One last remark that might be made here is that log-log and log-linear plots have "no bottom", since equal steps in the "vertical" direction represent equal factors in $ \ y \ , \ $ so $ \ y = 0 \ $ is transformed to "negative infinity".
[As a historical remark on the "wonderful age in which we live", for quite a long time, one had to purchase specially printed "graph-paper" with "log-log" and "log-linear" grids for these purposes. Once personal computers with graphing utilities became widely available in the 1990's, the market for such items largely evaporated.
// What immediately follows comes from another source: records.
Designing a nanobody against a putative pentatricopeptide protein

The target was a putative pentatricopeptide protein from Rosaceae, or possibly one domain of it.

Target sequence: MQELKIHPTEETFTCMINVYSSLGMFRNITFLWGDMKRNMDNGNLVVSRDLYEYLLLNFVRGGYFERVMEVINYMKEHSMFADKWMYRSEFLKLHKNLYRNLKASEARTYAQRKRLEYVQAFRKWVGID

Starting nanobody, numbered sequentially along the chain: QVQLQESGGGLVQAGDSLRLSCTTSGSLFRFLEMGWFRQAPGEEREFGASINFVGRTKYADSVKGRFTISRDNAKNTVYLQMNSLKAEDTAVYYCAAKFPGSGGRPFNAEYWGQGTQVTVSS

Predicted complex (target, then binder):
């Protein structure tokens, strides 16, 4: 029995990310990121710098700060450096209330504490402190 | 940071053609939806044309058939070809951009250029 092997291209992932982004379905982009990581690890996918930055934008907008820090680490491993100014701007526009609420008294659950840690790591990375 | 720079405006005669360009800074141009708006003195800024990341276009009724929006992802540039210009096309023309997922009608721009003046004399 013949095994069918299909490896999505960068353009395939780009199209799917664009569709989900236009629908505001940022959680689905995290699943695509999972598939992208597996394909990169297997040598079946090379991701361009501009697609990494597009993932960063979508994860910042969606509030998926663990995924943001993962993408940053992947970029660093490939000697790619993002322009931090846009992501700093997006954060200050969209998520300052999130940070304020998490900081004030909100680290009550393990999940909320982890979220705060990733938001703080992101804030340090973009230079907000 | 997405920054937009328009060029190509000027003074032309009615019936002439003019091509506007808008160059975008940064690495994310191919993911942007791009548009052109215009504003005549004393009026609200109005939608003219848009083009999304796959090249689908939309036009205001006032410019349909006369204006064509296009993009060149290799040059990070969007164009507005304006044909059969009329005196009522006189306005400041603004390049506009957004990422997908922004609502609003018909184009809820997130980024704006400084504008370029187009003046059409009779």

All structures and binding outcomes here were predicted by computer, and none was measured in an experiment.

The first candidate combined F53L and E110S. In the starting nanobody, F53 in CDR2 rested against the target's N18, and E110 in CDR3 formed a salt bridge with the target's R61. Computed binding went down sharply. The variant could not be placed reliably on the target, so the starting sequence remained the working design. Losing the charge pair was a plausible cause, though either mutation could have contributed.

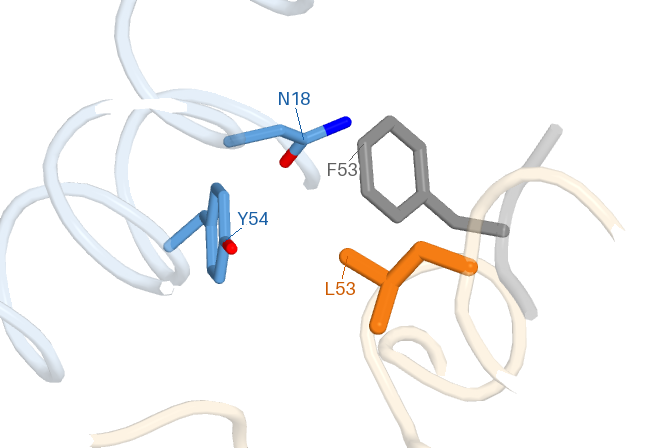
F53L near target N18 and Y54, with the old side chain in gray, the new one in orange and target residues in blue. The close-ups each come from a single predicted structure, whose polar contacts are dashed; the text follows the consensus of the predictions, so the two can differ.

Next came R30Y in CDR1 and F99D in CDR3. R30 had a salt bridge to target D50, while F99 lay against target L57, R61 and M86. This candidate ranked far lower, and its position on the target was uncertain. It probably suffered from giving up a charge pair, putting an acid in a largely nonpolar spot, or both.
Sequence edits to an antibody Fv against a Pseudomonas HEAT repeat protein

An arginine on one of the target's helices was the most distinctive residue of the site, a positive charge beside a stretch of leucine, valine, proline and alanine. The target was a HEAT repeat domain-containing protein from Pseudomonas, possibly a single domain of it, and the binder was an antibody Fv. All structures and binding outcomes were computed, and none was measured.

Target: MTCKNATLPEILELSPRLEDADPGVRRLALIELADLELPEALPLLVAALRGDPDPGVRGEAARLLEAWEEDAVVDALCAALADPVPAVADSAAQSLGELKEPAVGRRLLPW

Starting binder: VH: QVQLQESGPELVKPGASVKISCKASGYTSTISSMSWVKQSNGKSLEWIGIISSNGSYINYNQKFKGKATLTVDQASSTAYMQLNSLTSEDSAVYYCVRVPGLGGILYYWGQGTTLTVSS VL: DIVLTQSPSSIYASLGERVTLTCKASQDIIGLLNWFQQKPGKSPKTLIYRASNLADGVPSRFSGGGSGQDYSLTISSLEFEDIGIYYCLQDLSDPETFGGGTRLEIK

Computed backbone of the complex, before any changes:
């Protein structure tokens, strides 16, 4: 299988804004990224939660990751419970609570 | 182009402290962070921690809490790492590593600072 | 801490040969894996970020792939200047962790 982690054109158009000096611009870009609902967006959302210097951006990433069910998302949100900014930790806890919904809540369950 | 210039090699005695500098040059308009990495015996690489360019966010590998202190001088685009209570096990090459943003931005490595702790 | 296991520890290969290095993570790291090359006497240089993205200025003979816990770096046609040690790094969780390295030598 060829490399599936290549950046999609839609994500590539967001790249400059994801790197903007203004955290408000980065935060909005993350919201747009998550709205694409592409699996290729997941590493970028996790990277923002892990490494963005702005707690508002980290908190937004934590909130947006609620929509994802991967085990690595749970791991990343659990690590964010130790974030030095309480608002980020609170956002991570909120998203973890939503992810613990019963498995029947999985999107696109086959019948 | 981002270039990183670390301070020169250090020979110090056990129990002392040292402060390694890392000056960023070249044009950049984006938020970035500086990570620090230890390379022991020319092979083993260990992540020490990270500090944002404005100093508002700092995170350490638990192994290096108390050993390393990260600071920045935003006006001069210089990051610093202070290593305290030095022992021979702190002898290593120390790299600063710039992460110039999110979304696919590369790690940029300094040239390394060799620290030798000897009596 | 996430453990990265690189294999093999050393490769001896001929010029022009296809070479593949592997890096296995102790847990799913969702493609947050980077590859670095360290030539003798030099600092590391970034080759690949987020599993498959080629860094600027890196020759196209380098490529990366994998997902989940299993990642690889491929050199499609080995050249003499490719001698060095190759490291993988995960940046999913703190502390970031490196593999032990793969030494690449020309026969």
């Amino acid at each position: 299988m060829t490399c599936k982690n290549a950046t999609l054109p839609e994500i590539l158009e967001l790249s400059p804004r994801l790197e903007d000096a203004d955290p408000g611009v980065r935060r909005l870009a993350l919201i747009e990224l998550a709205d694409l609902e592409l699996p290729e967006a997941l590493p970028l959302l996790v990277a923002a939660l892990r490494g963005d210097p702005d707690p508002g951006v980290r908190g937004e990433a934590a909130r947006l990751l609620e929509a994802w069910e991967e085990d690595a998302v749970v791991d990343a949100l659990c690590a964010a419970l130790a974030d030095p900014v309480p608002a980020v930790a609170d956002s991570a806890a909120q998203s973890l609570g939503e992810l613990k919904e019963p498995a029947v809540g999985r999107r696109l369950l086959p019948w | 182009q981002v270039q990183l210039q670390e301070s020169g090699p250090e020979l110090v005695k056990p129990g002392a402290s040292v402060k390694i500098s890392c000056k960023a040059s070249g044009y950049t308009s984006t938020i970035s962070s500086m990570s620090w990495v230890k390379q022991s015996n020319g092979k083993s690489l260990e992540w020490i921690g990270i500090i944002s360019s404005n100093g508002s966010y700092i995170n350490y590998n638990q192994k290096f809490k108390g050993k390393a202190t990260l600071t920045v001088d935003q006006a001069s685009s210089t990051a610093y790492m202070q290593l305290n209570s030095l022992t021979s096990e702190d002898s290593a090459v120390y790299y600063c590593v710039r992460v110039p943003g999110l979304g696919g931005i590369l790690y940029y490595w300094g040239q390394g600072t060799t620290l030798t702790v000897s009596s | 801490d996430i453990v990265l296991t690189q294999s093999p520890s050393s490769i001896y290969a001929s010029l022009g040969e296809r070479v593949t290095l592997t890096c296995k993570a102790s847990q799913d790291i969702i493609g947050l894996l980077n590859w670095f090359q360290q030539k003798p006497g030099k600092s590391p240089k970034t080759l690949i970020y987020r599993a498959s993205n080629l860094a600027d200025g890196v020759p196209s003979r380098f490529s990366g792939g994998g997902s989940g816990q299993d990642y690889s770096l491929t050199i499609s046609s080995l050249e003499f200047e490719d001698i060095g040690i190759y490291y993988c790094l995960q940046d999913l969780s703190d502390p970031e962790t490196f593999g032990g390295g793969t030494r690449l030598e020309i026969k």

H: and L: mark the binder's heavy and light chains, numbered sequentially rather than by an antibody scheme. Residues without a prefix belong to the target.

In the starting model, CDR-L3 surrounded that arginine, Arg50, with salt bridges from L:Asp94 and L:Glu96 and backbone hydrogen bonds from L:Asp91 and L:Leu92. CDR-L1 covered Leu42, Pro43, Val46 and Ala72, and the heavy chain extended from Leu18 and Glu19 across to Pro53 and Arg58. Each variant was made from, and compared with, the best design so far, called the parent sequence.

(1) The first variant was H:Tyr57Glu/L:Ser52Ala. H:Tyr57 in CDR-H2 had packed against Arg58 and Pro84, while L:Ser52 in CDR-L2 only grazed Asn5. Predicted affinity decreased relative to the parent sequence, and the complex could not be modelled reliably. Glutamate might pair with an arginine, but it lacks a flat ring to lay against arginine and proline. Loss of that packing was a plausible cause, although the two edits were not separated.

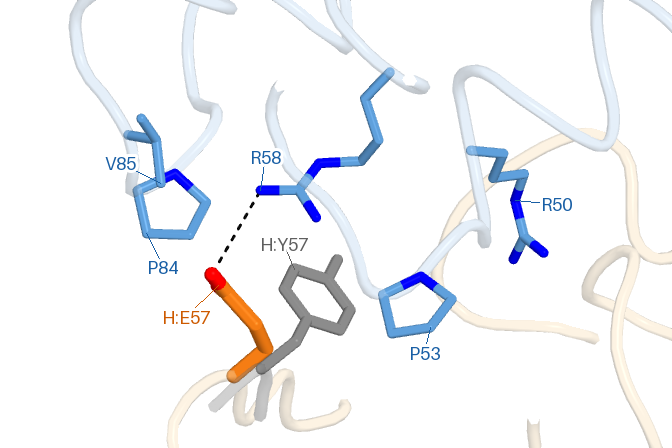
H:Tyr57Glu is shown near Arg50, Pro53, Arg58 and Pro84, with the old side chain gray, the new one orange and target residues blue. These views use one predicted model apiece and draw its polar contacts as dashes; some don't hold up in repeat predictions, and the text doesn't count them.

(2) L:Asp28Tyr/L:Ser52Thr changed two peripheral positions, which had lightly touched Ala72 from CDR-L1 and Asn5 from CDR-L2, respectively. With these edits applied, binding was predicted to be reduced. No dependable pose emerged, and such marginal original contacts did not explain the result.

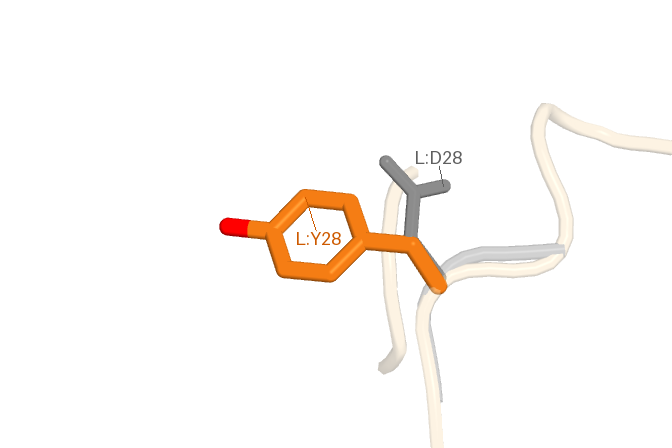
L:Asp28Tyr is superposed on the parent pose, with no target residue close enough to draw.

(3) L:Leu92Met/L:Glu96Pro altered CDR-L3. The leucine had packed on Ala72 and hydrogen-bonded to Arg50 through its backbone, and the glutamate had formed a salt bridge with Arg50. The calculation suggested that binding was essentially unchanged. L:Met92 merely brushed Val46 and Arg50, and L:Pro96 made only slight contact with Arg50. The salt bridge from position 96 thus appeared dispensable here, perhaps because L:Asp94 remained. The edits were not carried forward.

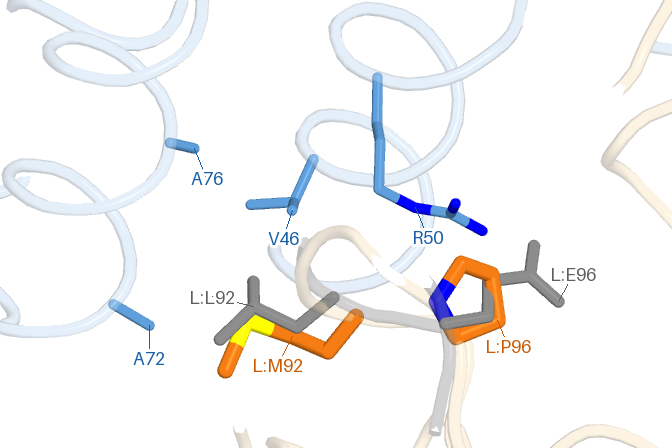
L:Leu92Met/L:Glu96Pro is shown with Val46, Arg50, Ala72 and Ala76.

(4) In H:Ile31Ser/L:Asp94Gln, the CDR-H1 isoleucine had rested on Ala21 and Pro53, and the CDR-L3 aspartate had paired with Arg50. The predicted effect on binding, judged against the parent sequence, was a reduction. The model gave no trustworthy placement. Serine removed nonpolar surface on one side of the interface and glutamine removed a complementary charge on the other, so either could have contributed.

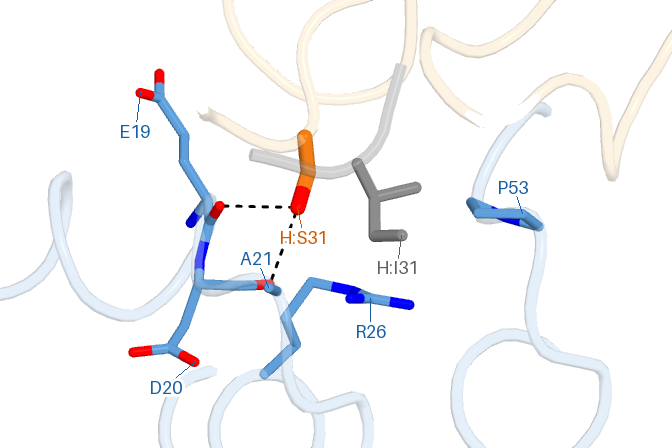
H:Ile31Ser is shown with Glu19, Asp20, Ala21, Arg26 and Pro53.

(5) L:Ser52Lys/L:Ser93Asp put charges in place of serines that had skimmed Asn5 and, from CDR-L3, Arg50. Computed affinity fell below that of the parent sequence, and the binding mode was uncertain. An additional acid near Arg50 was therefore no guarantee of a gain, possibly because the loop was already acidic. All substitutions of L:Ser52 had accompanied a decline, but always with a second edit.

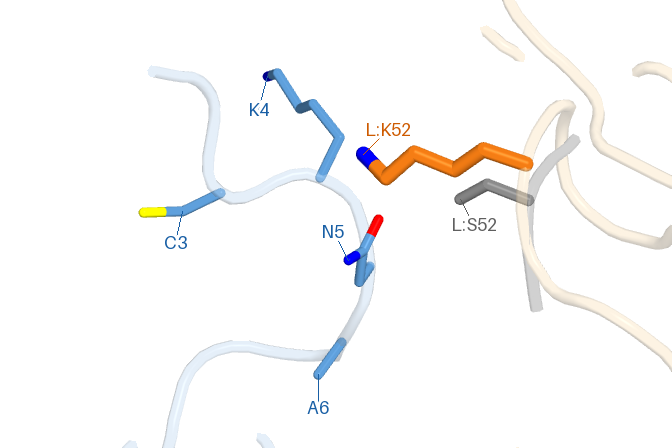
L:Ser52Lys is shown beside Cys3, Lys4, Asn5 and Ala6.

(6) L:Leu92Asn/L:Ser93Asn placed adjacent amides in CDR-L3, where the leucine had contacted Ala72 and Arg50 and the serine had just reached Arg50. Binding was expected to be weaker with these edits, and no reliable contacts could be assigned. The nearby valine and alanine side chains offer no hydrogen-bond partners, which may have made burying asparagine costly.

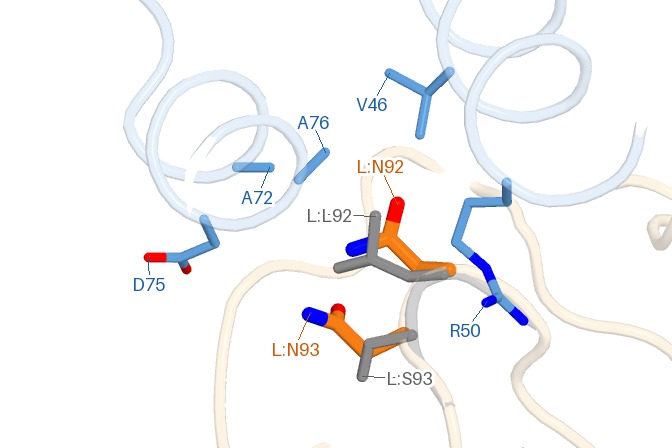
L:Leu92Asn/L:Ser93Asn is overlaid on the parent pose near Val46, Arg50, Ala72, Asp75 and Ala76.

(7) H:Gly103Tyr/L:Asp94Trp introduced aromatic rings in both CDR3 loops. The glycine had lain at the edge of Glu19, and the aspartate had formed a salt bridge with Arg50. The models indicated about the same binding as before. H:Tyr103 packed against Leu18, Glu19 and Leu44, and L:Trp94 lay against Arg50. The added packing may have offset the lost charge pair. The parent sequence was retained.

Not long after that, online graphers also appeared, so it has been quite easy for some while now to make such plots.]
Best Answer
In fact, you have the change of variables : $$\begin{cases} X=\log_{10}(x) \quad;\quad x=10^X \\ Y=\log_{10}(y) \quad;\quad y=10^Y \end{cases}$$ In the new system of axes $(X,Y)$ the equation becomes : $$Y=\log_{10}(m\:10^X+c)$$
FIRST : For $x\to 0$
$X\to -\infty\quad;\quad m10^X\to 0 \quad;\quad Y\to\log_{10}(c)$
$$\text{Horizontal asymptote :}\quad Y=\log_{10}(c)\quad\text{in blue on the figure.}$$
Thus this straight line is related to the constant part of the linear function.
SECOND : For $x\to +\infty \quad;\quad X\to+\infty$
$Y=\log_{10}(m\:10^X+c)=\log_{10}(m\:10^X)+\log_{10}(1+\frac{c}{m\:10^X})$
$Y=\log_{10}(m)+X+\log_{10}(1+\frac{c}{m\:10^X})$
$\frac{c}{m\:10^X}\to 0 \quad;\quad Y\simeq X+\log_{10}(m)$ $$\text{Inclined asymptote}\quad Y= X+\log_{10}(m)\quad\text{in green on the figure}$$ Thus this straight line is related to the slope of the linear function.